Это она так предлагает перемирие? Любопытный метод. Но придется принять.
— Нет, хотя я и не присматривался. Мне не до того было!
— Недавно прошел дождь, он многое уничтожил, но кое-что сохранилось. Те, кого называют драконьими всадниками, проезжали здесь.
— И что? Это вполне предсказуемо, у них впереди охранный пункт! Мы с ними еще встретимся.
— Я не о том. У меня еще был вариант, что те, кого вы принимаете за чудовищ, на самом деле — замаскированные животные. Или чуть-чуть измененные с помощью магии.

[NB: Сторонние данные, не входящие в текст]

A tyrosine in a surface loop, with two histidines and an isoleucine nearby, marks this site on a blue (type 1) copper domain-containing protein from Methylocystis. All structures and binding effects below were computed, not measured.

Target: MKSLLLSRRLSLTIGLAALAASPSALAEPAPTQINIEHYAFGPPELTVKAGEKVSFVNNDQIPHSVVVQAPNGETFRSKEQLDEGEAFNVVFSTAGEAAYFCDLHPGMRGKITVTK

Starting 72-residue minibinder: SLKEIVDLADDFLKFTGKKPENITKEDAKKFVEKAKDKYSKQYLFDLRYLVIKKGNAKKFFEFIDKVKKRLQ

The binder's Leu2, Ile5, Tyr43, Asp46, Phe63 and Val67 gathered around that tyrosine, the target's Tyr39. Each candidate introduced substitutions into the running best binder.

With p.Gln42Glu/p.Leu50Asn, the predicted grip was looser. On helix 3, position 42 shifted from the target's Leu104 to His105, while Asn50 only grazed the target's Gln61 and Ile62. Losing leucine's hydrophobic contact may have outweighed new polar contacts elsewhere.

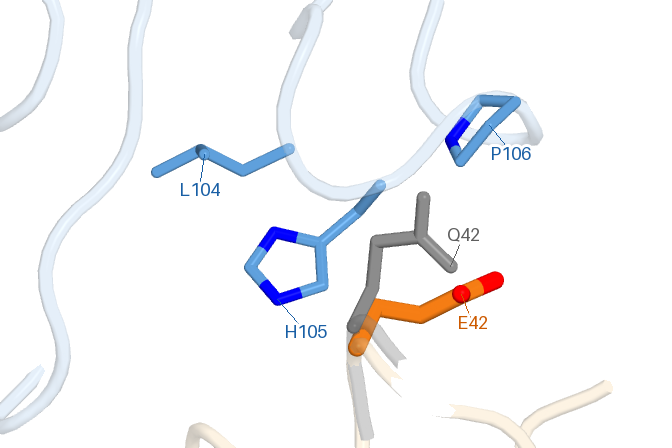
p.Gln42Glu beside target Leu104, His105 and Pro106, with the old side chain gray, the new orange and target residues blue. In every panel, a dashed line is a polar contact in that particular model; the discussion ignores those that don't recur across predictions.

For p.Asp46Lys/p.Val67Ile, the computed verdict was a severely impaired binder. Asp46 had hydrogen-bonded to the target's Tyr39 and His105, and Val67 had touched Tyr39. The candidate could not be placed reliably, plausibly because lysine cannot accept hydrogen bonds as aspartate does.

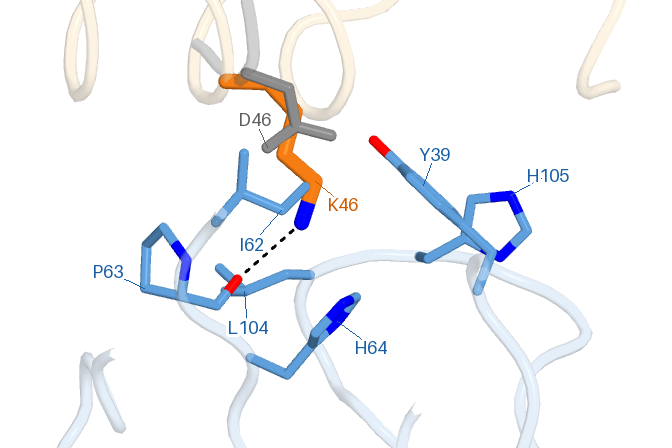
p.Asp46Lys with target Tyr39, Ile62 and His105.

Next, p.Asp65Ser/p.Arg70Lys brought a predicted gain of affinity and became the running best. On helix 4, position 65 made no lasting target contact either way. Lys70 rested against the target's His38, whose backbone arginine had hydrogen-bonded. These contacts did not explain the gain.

А вот это уже обидно. Он ведь видел тварей возле дворца, слышал их рев. Никакие это не животные!
— Теперь убедилась?
— Убедилась, — вздохнула Исса. — Это не животные. Но и не такие уж чудовища, как предполагаешь ты.
Просто день открытий!
— Драконы — не чудовища?!
— Драконы — чудовища. Но это — не драконы.
— А кто тогда?
Девушка осталась верна своей манере:
— Скажу, когда доберемся до них. Я хочу, чтобы ты сначала рассмотрел их как следует. А теперь скажи мне… Ты знаешь, как образовалась империя?
Она спрашивает у императорского сына, как образовалась империя? Даже забавно! Эта легенда была первой сказкой, которую Кирин услышал от своей няньки, а потом, в течение его детства, она неоднократно повторялась. Чтобы он никогда не забыл…

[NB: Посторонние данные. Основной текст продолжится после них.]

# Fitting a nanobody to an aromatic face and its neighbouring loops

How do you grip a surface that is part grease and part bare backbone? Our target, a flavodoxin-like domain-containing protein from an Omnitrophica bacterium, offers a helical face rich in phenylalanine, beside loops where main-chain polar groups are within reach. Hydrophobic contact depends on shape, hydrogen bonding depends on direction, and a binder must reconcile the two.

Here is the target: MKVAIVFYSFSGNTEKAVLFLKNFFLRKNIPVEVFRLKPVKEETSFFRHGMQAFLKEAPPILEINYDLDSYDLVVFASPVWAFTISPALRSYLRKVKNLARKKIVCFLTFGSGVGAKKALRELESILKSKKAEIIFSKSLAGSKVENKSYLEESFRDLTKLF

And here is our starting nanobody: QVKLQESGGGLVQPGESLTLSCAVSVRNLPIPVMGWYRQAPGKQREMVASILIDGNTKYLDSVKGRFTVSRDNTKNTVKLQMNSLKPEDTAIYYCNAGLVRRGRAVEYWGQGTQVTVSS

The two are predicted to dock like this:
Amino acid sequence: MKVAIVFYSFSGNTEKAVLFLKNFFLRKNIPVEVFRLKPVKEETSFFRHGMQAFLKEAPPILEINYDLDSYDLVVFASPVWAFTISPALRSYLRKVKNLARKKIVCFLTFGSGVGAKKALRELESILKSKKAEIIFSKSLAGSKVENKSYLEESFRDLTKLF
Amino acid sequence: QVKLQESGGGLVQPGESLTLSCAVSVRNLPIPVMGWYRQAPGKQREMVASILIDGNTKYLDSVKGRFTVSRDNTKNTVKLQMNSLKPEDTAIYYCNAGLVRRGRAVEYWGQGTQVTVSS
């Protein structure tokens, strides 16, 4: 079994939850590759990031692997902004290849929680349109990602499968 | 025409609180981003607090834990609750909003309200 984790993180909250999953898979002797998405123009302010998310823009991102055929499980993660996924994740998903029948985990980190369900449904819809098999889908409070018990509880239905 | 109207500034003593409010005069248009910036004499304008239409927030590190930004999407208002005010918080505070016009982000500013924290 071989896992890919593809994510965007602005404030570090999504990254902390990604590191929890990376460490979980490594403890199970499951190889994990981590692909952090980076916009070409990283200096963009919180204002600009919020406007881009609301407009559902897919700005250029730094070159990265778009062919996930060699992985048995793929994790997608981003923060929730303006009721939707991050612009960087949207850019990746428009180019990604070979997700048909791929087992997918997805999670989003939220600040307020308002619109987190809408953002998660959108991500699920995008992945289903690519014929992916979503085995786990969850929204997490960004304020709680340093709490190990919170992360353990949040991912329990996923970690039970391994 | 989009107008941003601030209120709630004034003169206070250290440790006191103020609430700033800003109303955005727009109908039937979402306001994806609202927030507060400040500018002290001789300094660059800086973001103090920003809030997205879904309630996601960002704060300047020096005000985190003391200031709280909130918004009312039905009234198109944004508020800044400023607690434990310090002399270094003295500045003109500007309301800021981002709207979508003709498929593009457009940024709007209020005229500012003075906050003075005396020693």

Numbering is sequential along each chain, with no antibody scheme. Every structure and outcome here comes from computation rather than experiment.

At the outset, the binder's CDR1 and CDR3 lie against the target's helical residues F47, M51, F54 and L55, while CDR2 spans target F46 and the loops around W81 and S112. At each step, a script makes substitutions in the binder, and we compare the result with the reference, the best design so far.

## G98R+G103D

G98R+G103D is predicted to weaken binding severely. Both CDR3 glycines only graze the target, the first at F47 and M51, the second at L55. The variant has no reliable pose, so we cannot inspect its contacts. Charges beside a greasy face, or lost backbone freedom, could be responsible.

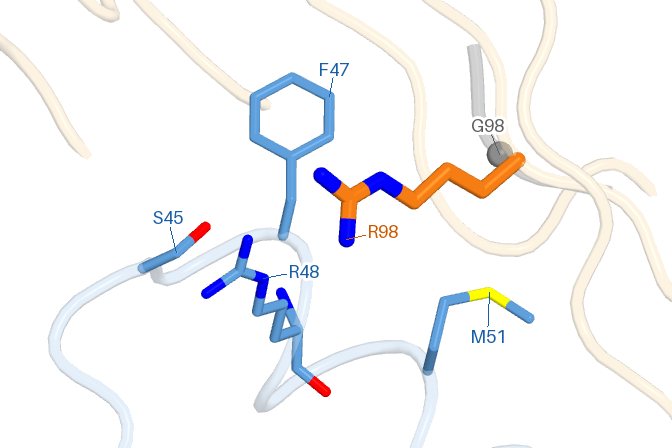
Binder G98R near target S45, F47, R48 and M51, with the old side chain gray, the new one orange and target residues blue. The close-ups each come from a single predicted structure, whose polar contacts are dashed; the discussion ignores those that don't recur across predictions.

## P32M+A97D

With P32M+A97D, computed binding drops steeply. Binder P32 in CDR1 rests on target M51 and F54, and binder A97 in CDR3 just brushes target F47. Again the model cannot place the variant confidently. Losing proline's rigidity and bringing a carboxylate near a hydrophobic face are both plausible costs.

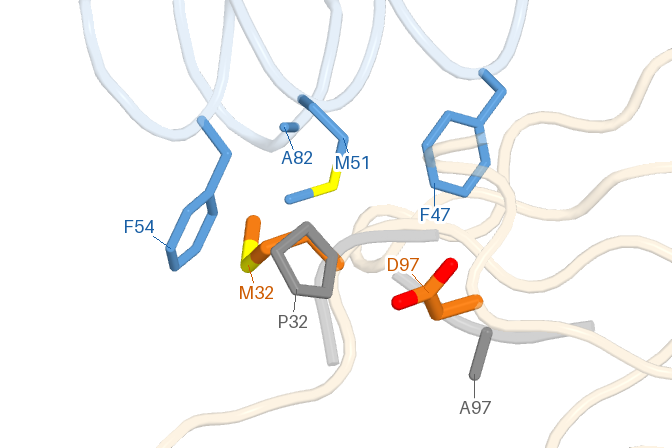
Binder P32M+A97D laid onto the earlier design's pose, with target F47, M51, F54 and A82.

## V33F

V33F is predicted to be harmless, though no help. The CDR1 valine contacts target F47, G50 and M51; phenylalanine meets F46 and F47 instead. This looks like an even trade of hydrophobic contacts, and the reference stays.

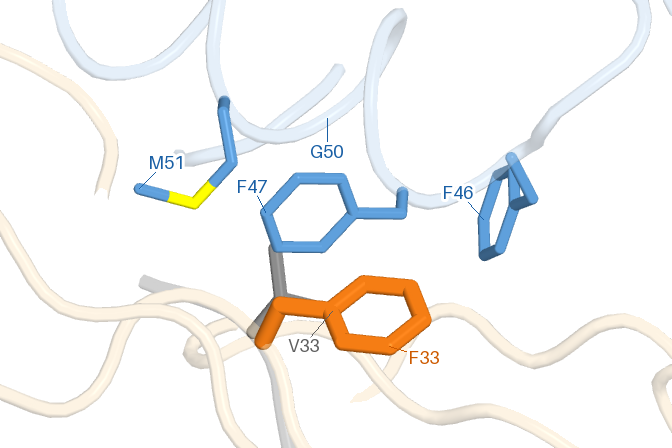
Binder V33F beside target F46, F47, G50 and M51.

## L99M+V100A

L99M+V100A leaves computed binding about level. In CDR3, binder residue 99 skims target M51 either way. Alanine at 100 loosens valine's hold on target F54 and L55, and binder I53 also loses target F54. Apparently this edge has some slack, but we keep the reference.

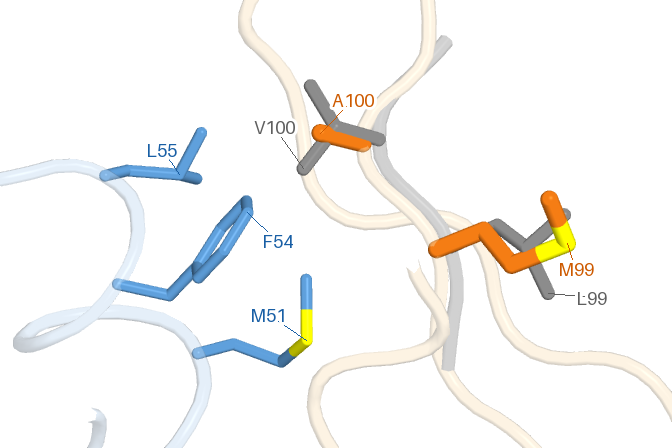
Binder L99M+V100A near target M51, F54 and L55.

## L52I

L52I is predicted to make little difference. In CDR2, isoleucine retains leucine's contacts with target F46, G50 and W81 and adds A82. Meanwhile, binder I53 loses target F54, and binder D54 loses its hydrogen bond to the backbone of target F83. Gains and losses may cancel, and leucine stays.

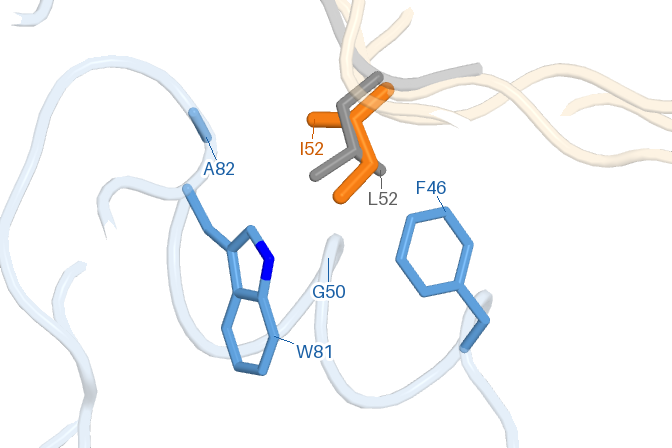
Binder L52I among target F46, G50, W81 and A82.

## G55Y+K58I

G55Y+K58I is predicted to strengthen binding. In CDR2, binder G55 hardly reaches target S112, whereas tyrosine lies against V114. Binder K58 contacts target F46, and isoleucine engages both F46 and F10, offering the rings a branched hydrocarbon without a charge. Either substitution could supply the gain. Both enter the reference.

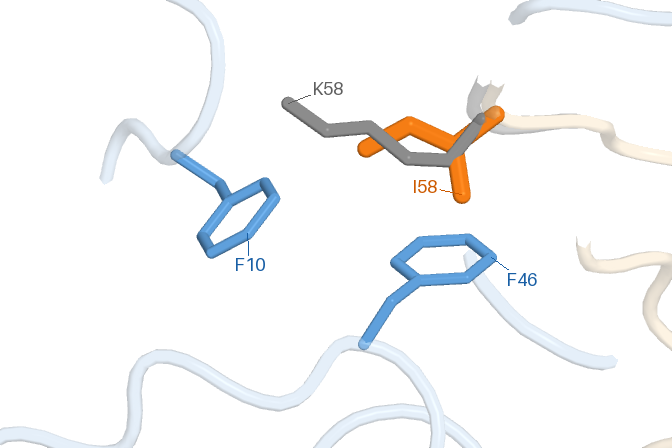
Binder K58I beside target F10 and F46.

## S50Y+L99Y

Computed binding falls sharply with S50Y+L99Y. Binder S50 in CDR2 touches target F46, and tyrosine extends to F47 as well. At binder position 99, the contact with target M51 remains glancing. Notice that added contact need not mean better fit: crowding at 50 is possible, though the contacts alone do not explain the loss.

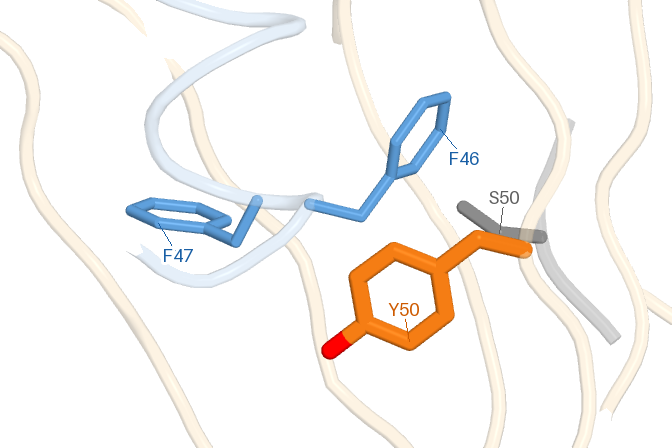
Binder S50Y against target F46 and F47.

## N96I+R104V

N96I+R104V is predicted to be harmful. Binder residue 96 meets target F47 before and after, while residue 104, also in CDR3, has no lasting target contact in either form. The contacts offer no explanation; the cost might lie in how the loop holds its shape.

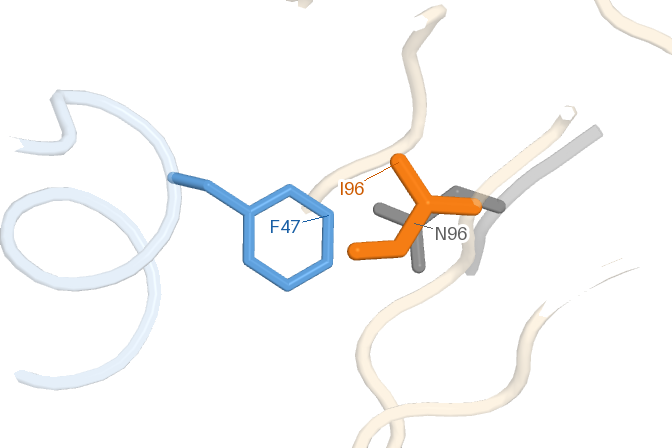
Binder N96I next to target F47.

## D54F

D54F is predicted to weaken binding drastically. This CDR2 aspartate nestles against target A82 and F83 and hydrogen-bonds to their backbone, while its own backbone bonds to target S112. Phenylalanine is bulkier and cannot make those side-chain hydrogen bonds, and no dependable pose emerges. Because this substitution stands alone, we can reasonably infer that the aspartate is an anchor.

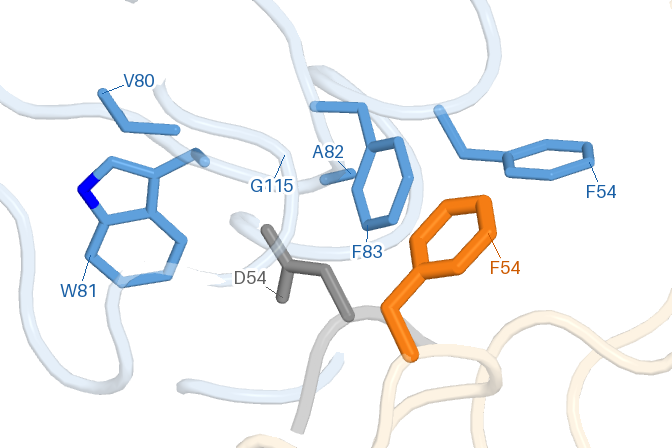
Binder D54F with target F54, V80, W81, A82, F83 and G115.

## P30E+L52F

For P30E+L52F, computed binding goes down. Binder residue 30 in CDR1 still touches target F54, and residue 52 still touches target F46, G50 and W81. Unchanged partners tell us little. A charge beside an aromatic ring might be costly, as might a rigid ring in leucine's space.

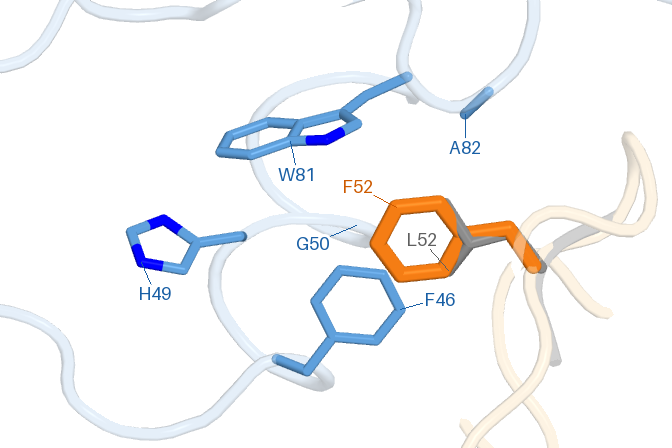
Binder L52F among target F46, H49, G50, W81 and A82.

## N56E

Когда-то земли между морем и пустыней кочевников принадлежали пяти разным странам, превратившимся позже в провинции. В то время их разрывали войны и конфликты тех, кто рвался получить большую власть, но не это было самой большой проблемой. Любые войны меркли по сравнению с чудовищами.
Их в этих землях водилось очень много! Теперь о них вспоминают лишь в сказках, да и то, как утверждают маги, половина видов все равно забыта. А тогда сказки были реальностью. Твари разрушали целые города, укрепления лишь сдерживали их. Они препятствовали работам на полях, убивали животных в лесах, провоцируя голод. С их помощью распространялись болезни.